The kit K254 measures cell viability by monitoring ATP levels; cells are lysed in the Nucleotide releasing buffer and the ATP levels are then analyzed. The kit K311 measures the cell death by monitoring the LDH levels in the cell culture supernatant. “LDH is a stable cytoplasmic enzyme present in all cells and rapidly released into the cell culture supernatant upon damage of the plasma membrane.” I think that the kit K311 will be more appropriate in your case.
Is it OK to use 540 nm filter for reading?
540 nm can read ~50% signal, so as long as you have good readings, it’s fine.
Can medium be stored at –20C before assay, for how long?
Yes, medium can be stored frozen for at least 2 months.
Can reagents be stored at –20C after reconstitution?
The reconstituted Catalyst solution is not stable under frozen conditions
What kinds of readings are expected for low and high controls?
Low control: OD 0.5 – 1.0 and High control: OD 2-3.
What is the Sensitivity Limit?
0.05 U/ml.
Does phenol red affects the assay?
Phenol red will increase the OD reading (0.1-0.2).

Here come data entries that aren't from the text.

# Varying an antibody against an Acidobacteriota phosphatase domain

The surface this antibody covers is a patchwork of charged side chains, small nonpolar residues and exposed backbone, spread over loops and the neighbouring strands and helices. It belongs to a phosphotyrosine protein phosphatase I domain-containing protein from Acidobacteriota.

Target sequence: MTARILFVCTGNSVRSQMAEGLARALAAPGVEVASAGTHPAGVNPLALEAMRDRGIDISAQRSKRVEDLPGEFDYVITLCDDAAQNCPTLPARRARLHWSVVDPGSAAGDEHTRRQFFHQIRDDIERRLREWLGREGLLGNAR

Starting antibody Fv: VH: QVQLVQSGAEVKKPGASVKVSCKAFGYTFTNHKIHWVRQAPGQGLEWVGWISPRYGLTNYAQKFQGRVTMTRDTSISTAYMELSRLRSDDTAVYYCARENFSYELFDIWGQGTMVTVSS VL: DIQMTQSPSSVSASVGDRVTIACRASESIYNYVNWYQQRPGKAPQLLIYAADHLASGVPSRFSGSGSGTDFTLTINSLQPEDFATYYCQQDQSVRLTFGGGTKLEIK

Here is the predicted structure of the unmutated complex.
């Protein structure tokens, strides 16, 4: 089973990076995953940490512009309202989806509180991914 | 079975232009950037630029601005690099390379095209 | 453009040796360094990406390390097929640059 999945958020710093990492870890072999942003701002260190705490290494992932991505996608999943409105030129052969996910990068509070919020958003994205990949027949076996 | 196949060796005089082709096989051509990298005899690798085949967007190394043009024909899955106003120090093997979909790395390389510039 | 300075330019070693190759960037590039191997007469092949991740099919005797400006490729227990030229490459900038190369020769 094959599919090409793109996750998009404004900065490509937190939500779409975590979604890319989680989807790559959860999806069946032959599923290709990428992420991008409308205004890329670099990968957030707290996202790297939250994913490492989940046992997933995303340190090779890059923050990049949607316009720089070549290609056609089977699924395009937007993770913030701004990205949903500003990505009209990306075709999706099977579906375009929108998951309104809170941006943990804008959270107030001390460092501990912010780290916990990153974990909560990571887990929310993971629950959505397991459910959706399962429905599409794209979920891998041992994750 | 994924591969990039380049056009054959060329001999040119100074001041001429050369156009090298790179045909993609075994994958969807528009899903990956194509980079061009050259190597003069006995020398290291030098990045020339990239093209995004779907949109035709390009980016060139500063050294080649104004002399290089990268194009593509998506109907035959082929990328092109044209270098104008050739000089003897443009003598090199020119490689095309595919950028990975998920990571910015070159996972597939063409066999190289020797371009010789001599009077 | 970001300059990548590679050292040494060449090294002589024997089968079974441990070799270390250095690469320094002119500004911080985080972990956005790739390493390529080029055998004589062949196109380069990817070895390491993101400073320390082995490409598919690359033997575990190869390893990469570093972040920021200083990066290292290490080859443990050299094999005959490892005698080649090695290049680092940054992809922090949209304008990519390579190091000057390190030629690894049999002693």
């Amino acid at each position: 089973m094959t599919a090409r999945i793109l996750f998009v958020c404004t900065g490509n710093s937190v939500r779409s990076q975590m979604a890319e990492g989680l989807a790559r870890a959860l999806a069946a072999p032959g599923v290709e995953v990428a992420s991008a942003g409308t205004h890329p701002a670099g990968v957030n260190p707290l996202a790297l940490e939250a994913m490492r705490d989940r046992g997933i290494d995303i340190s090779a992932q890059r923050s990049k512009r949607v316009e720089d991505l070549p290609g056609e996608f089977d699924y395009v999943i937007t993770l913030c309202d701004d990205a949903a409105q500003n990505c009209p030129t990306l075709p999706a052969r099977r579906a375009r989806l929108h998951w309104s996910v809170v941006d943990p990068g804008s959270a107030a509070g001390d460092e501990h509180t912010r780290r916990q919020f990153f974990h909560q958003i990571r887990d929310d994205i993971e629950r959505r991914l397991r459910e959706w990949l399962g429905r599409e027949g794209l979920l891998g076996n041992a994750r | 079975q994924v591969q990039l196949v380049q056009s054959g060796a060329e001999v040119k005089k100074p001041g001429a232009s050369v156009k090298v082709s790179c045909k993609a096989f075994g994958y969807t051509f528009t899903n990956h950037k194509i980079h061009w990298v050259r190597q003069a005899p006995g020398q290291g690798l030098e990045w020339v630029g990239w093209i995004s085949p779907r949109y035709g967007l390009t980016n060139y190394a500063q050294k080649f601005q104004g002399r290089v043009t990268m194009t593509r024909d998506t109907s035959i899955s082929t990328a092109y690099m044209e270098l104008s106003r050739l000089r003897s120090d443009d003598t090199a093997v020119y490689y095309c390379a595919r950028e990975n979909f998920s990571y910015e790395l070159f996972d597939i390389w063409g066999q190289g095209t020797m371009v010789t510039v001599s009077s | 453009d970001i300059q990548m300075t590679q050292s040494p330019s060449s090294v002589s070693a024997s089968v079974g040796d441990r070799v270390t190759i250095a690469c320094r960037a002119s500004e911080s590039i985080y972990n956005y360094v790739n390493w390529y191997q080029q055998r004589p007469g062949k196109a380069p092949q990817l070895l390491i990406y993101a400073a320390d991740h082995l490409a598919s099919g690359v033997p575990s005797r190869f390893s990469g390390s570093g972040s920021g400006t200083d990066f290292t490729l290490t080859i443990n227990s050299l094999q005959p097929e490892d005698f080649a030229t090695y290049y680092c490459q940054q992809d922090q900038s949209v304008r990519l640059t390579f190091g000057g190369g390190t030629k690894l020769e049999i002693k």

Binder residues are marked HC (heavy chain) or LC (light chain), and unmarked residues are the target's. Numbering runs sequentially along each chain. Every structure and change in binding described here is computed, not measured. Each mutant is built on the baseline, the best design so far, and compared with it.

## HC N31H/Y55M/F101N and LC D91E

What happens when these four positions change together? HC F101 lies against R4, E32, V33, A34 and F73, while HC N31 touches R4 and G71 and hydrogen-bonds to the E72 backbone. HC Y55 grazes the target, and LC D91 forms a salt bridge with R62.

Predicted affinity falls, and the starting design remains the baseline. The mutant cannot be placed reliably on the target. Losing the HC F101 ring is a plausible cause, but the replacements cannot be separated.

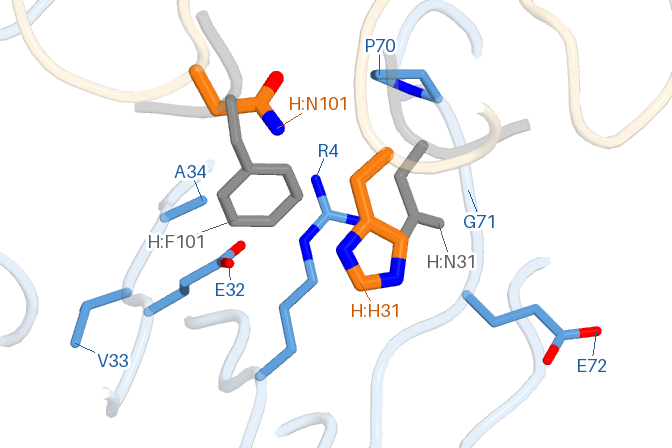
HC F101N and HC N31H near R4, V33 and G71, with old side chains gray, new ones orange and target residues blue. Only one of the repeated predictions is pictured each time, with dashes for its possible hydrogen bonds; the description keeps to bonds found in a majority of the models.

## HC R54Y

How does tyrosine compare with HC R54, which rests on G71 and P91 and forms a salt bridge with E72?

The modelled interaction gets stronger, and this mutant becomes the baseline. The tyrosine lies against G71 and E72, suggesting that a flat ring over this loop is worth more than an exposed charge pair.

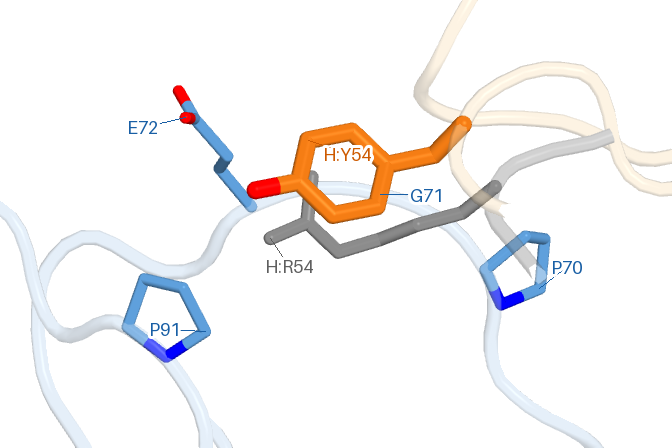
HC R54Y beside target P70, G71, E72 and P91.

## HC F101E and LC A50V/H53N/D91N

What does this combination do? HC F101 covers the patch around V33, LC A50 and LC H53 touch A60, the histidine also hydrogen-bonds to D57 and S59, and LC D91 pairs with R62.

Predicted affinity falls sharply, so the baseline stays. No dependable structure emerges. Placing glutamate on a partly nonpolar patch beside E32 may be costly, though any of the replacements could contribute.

However, if your background, control media and testing media all contain the same amount of phenol red, the affect can be ignored, since it will be subtracted from your testing samples.
Does serum affects the assay?
Serum will increase the OD reading (0.5). However, if your background, control media and testing media all contain the same amount of serum, the affect might be ignored (depending on each situation), since it will be subtracted from your testing samples.

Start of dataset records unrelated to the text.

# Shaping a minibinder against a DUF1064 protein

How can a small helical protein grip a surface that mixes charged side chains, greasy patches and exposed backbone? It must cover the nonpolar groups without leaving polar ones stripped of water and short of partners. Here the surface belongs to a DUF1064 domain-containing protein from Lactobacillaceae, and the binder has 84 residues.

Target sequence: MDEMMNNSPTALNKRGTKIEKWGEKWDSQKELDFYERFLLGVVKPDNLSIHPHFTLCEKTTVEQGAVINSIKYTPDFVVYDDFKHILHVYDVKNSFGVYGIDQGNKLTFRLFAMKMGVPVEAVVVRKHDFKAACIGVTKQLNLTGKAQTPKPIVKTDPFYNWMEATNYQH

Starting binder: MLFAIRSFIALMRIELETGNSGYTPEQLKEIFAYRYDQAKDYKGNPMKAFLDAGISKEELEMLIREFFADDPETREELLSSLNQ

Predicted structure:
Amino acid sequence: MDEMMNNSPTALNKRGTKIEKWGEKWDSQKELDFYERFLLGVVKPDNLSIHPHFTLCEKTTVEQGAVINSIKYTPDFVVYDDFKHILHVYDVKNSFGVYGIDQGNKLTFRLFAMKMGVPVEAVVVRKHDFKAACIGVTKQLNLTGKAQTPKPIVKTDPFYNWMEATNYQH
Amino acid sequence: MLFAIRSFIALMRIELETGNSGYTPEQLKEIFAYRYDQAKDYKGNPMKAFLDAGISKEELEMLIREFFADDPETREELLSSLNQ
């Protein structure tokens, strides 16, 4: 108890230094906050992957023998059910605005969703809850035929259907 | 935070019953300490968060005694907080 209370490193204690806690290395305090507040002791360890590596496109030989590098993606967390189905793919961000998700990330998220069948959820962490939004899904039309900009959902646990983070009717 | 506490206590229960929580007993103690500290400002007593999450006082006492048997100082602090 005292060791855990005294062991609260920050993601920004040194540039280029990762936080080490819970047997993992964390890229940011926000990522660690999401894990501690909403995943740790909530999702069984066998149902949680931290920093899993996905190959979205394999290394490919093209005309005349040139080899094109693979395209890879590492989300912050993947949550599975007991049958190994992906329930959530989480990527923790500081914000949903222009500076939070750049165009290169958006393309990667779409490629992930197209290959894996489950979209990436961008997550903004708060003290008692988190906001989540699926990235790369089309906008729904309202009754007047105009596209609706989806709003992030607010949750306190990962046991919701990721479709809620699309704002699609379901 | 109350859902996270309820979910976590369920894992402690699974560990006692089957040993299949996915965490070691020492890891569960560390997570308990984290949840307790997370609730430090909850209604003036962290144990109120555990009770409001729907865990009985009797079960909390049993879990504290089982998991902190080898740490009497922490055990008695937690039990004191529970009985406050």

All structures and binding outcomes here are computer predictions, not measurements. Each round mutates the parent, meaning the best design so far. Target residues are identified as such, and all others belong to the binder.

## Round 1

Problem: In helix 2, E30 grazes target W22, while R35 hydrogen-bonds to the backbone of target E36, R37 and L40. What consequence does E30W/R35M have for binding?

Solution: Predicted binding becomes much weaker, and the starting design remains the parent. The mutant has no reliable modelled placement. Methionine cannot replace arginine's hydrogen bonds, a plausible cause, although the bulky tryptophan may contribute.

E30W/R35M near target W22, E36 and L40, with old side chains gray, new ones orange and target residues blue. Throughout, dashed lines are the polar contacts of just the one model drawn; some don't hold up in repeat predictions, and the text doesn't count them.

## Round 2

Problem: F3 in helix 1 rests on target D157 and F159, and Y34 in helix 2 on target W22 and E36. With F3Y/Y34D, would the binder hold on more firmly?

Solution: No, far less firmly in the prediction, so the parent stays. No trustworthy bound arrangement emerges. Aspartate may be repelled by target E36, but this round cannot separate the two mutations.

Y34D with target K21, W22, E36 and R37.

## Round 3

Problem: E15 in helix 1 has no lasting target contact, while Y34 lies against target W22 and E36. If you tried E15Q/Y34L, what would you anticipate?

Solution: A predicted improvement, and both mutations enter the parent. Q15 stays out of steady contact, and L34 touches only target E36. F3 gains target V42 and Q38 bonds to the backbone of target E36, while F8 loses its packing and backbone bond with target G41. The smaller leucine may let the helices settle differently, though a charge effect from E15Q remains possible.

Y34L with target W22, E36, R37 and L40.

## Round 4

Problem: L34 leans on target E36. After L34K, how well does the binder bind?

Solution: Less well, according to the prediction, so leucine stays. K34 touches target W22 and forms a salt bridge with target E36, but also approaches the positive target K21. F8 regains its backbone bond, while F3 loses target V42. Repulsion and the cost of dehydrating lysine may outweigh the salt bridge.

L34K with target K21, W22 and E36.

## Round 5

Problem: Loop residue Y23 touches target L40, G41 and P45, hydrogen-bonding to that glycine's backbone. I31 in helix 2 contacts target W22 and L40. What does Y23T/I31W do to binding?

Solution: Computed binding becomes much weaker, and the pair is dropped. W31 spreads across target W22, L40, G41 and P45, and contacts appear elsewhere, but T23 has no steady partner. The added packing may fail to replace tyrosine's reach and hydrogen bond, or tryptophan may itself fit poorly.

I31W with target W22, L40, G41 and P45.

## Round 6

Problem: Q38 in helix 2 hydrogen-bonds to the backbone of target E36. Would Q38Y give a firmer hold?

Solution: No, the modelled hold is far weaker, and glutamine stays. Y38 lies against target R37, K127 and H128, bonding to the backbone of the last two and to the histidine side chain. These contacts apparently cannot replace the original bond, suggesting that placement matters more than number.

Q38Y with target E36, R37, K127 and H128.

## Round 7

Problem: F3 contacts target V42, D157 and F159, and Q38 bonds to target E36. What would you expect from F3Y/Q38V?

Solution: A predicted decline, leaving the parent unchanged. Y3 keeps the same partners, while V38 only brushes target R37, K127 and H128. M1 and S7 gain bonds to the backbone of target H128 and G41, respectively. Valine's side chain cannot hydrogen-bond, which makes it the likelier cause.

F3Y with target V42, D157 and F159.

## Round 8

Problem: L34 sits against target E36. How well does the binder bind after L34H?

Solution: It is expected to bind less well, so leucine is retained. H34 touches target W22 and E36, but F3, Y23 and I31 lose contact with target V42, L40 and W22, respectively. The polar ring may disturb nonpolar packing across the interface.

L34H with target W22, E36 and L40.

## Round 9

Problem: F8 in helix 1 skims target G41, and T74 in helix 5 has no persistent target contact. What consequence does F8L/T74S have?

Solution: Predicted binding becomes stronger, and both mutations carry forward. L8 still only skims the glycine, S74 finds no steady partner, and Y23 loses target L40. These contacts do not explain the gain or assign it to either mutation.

I got same value in high and control samples. Why?
The high control is treated with 1% Triton X100, thus cells will release LDH into media, whereas low control only control regular medium (not much LDH will be released). The differences should be significant. There are several possibilities that I can think of:
1) Maybe the cells do not contain LDH;
2) Maybe the Triton X-100 concentration was not correct, or the low control cells were also died. Generally, low control should have an OD reading 0.5-1, whereas high control has an OD reading 2-3.
3) The machine filter setting might not be correct.
Why do I have a high background? What can I do to lower it?
The high background could be attributed to two factors: The culture medium contains high LDH, probably from the serum.The high LDH could be from leaky cells. The remedy could be: Reduce the serum concentration to 0.5%. Since there is always some cells that will leak LDH, reduce the number of cells in the assay. By decreasing the serum concentration or the number of cells or even both you will lower the control reading.
Is a stop reaction solution necessary? When will it be OK not to use it?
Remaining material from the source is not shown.